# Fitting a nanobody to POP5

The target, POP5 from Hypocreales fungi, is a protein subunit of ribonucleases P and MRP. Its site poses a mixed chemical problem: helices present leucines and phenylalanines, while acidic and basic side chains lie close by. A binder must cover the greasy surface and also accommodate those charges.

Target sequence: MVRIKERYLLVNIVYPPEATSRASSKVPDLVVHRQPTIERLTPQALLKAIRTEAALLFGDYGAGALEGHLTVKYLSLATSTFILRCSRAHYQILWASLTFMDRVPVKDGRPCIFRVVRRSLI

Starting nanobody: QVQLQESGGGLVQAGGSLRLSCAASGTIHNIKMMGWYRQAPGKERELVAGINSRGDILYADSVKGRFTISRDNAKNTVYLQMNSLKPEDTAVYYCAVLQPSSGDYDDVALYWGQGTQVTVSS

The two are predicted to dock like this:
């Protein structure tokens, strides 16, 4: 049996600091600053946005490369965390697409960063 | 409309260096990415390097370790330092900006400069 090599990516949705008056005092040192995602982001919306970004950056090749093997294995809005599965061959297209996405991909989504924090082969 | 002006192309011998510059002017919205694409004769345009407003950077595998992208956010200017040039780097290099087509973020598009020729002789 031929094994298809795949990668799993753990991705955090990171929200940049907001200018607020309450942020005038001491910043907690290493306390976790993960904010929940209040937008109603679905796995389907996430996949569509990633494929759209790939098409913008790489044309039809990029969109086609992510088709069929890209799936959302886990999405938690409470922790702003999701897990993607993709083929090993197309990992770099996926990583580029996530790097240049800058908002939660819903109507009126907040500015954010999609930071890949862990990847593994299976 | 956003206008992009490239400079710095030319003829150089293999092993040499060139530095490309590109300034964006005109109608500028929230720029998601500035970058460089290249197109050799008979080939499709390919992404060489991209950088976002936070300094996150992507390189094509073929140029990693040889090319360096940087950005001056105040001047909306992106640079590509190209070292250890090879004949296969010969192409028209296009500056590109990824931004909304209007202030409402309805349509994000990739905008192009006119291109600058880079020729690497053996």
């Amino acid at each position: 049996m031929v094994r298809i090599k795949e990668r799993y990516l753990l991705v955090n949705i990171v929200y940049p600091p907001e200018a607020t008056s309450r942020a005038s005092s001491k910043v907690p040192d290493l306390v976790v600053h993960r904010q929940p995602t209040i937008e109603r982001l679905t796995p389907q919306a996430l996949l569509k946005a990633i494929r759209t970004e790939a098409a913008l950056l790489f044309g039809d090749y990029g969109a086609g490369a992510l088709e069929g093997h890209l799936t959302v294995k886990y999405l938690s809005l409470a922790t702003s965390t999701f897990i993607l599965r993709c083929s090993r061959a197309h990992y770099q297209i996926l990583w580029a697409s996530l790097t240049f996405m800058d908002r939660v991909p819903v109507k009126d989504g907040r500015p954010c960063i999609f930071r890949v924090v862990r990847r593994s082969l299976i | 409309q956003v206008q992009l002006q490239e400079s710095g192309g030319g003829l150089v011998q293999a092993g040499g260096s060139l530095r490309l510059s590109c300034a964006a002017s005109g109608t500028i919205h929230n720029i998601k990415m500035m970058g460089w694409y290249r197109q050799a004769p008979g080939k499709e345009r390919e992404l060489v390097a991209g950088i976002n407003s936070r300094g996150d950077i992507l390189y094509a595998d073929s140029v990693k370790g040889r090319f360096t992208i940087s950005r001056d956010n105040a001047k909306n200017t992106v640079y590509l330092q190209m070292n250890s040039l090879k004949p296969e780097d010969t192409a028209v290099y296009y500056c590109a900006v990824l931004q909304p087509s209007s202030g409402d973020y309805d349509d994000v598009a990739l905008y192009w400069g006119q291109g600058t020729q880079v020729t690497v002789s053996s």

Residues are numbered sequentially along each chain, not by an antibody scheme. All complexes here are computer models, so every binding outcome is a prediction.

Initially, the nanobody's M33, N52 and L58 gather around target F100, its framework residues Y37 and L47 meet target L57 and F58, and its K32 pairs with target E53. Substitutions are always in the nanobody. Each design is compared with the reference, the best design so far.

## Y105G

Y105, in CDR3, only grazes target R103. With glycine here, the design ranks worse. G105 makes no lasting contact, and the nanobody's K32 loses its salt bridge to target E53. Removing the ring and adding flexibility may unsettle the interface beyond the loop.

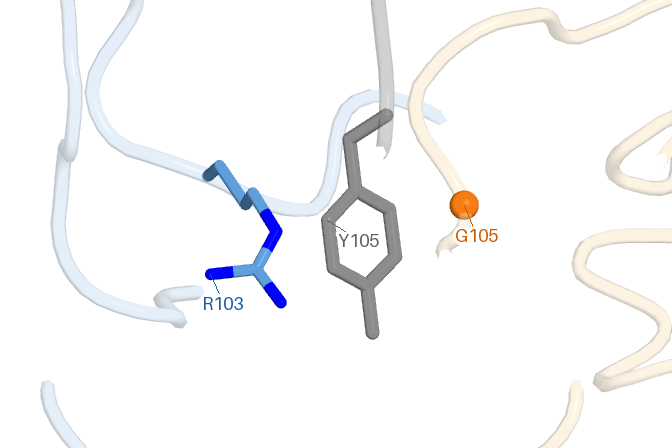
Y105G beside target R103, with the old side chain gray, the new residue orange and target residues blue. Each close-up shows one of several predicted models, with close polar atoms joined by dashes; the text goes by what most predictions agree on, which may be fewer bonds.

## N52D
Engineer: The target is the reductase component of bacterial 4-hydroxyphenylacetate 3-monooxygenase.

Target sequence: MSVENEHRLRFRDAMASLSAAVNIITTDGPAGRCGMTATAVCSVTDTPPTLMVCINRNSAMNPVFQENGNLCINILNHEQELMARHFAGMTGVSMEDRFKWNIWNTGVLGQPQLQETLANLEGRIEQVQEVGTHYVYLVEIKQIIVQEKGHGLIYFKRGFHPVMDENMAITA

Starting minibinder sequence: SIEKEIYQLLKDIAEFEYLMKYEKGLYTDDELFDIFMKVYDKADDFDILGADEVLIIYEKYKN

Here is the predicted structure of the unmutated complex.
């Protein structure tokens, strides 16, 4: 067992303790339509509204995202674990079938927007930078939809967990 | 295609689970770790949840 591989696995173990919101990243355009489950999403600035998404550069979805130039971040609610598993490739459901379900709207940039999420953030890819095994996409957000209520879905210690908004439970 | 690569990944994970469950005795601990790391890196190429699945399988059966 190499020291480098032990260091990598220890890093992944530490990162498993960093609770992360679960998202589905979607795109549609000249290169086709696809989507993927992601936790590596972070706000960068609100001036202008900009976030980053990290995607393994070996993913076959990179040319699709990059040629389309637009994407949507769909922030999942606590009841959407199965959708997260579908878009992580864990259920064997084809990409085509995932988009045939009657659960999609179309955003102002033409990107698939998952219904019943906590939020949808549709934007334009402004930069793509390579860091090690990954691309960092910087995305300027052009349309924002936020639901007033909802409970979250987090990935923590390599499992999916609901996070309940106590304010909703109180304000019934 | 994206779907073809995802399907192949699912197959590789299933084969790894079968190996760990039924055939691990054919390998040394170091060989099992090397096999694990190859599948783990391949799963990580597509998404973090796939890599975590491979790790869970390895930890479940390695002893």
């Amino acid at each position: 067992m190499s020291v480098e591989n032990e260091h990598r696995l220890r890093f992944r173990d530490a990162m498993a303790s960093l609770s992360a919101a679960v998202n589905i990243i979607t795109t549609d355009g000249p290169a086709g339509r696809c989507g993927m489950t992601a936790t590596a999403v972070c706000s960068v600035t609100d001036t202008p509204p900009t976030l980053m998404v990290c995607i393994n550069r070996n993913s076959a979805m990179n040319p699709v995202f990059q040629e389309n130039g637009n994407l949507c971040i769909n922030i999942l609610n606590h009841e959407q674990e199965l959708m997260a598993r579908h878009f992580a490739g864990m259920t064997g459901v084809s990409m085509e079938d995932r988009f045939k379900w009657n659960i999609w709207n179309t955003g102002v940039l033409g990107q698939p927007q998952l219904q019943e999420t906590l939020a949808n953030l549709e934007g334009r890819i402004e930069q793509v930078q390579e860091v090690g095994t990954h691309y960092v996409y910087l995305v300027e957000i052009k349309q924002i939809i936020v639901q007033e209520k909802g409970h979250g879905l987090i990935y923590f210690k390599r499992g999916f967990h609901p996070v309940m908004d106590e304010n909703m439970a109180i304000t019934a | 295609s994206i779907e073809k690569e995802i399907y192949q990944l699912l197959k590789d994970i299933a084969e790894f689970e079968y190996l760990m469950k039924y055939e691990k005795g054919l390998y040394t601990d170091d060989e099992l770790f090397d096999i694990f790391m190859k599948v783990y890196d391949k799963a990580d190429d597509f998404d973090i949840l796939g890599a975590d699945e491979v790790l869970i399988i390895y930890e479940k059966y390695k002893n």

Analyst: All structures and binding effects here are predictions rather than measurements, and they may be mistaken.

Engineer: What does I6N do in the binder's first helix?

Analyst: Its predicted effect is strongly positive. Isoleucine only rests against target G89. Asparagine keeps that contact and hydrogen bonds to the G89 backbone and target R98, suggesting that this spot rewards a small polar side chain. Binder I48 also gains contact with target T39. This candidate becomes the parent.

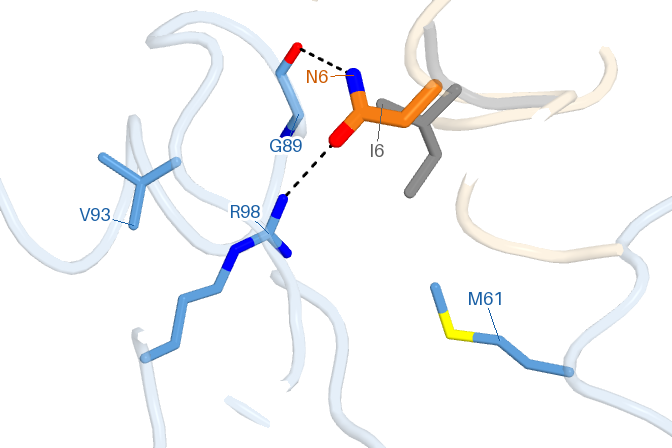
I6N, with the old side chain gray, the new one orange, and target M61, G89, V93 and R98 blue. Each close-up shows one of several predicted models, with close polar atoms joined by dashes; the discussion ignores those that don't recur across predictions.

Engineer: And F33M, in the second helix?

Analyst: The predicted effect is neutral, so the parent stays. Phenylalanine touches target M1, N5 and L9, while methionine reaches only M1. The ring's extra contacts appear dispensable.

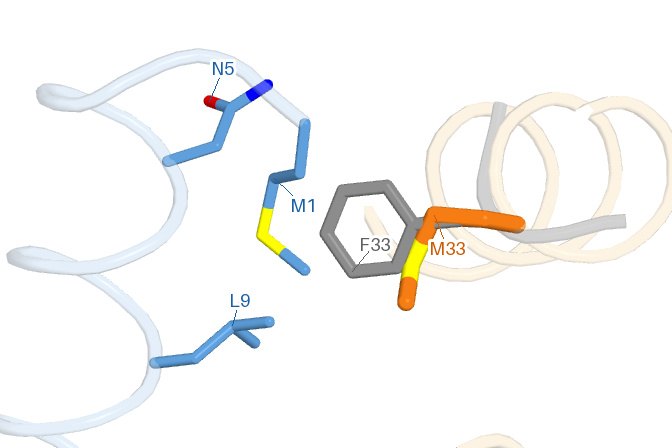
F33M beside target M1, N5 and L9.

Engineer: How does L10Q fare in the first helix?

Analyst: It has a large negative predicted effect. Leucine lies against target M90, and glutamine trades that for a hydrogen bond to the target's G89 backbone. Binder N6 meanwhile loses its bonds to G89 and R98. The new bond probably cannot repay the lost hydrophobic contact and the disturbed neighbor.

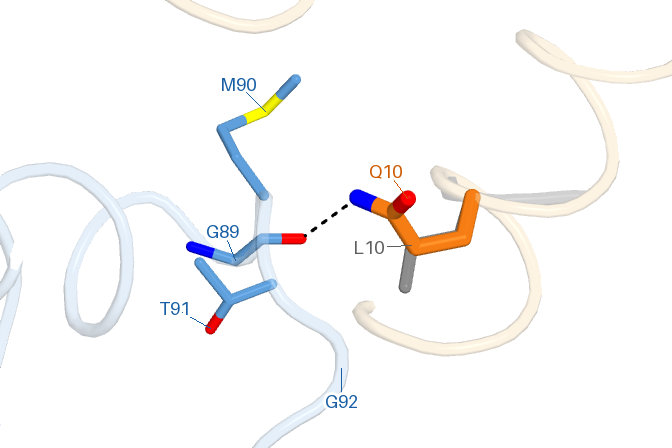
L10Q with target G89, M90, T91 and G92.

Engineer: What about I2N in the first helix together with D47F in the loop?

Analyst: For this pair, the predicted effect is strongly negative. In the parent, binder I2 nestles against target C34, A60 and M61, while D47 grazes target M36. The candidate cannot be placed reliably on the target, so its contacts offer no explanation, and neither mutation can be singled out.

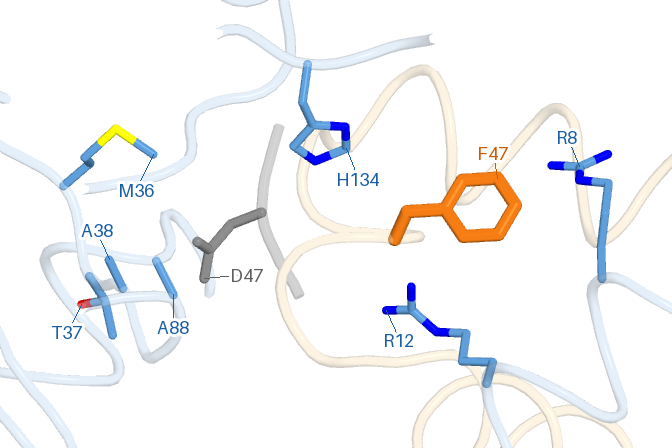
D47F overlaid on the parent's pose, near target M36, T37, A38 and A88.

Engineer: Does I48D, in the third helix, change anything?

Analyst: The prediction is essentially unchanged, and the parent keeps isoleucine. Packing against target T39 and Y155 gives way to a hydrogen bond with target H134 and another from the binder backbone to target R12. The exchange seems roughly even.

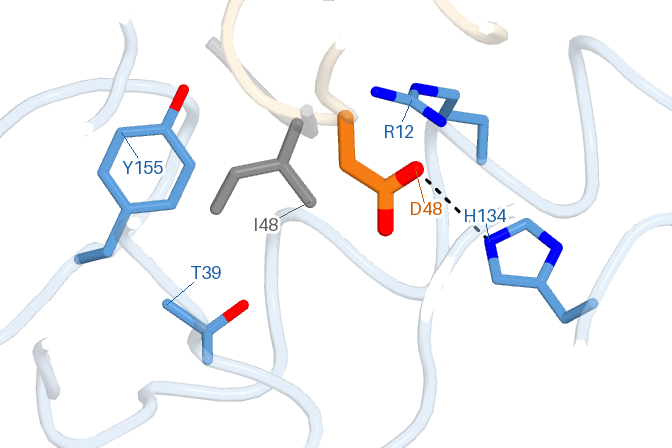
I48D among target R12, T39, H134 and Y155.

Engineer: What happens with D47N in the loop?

_Task instructions_: The output is the stretch above from the line with "Analyst: All structures" through the line with "Engineer: How does", copied word for word with both ends kept and every picture dropped.

_Task output_:
Analyst: All structures and binding effects here are predictions rather than measurements, and they may be mistaken.

Engineer: What does I6N do in the binder's first helix?

Analyst: Its predicted effect is strongly positive. Isoleucine only rests against target G89. Asparagine keeps that contact and hydrogen bonds to the G89 backbone and target R98, suggesting that this spot rewards a small polar side chain. Binder I48 also gains contact with target T39. This candidate becomes the parent.

I6N, with the old side chain gray, the new one orange, and target M61, G89, V93 and R98 blue. Each close-up shows one of several predicted models, with close polar atoms joined by dashes; the discussion ignores those that don't recur across predictions.

Engineer: And F33M, in the second helix?

Analyst: The predicted effect is neutral, so the parent stays. Phenylalanine touches target M1, N5 and L9, while methionine reaches only M1. The ring's extra contacts appear dispensable.

F33M beside target M1, N5 and L9.

Engineer: How does L10Q fare in the first helix?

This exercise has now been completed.